> **Material for this exercise**:

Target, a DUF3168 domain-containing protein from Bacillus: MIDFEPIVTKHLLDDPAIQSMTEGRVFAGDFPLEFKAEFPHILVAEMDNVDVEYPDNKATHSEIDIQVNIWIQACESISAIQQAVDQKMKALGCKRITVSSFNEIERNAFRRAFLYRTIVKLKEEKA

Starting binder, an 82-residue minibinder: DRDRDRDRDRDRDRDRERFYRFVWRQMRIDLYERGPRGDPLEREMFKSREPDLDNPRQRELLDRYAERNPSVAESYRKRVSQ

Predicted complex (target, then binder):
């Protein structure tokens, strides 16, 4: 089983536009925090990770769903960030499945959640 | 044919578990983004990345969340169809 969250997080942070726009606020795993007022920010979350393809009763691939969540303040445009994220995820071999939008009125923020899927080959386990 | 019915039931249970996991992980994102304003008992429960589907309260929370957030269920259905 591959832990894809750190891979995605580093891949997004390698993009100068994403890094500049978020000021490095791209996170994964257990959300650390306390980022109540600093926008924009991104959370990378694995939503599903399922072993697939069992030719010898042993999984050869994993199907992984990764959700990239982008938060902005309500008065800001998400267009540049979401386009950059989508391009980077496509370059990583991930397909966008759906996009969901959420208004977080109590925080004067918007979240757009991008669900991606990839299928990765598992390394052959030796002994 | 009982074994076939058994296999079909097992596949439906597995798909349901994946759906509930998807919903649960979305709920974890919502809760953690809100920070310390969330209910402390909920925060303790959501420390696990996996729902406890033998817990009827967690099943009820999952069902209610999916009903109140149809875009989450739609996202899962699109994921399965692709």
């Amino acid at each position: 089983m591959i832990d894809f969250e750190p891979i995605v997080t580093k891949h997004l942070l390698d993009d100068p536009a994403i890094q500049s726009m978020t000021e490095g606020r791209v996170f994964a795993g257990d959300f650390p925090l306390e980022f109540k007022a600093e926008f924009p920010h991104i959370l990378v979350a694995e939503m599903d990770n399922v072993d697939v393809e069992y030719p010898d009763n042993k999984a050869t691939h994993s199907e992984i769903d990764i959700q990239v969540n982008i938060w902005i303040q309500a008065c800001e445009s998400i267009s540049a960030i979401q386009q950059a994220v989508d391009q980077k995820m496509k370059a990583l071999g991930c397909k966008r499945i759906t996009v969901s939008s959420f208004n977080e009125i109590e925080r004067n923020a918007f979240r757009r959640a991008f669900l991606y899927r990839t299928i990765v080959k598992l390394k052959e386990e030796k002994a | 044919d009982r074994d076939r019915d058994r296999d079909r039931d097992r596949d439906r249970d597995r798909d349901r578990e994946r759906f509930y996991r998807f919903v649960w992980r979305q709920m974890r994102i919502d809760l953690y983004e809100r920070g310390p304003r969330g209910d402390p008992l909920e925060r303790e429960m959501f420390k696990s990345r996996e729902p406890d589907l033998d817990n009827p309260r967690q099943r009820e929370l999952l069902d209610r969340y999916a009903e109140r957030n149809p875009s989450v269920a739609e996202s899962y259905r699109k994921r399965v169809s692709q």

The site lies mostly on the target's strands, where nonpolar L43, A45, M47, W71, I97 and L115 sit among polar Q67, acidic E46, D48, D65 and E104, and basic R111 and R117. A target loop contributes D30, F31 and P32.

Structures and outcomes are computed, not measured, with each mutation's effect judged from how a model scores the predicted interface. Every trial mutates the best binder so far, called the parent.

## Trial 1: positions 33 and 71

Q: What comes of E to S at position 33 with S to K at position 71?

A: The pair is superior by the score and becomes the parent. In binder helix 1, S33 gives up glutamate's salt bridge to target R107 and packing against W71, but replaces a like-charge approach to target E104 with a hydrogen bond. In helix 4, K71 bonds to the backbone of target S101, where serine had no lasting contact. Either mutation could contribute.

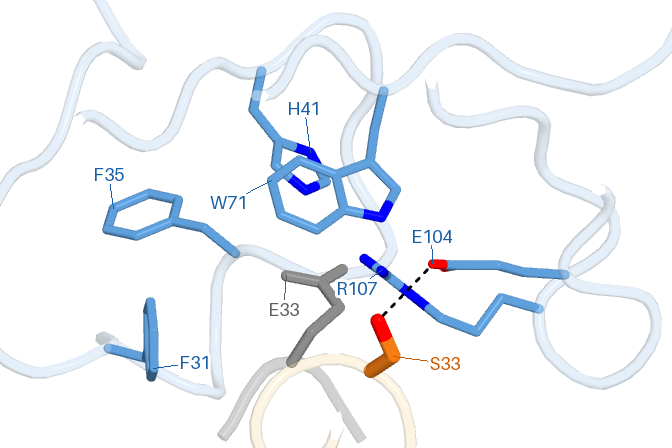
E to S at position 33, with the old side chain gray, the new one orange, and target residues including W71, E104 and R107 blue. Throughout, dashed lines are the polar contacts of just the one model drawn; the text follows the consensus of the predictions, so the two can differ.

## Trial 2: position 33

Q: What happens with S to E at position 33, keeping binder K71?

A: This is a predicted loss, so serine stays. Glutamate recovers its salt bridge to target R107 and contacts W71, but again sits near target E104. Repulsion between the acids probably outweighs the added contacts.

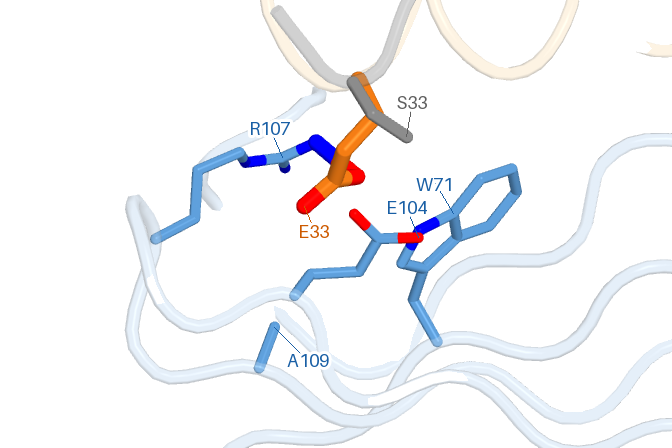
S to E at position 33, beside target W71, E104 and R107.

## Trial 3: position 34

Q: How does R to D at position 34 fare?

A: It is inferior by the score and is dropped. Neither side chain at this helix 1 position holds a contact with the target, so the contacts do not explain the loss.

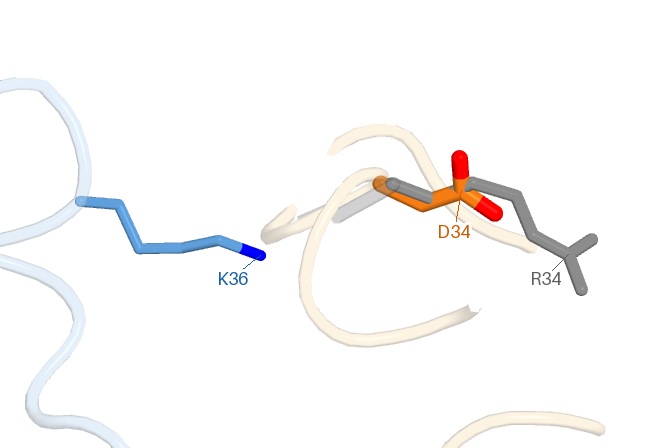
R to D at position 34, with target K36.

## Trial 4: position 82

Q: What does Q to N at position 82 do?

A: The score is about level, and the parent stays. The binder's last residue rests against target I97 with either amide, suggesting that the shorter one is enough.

> **What the exercise asks**:
Only the lines from the one holding "S to E at position 33, beside" to the last line of the entries above should be printed, exactly as they appear and with no pictures.

> **Task result**:
S to E at position 33, beside target W71, E104 and R107.

## Trial 3: position 34

Q: How does R to D at position 34 fare?

A: It is inferior by the score and is dropped. Neither side chain at this helix 1 position holds a contact with the target, so the contacts do not explain the loss.

R to D at position 34, with target K36.

## Trial 4: position 82

Q: What does Q to N at position 82 do?

A: The score is about level, and the parent stays. The binder's last residue rests against target I97 with either amide, suggesting that the shorter one is enough.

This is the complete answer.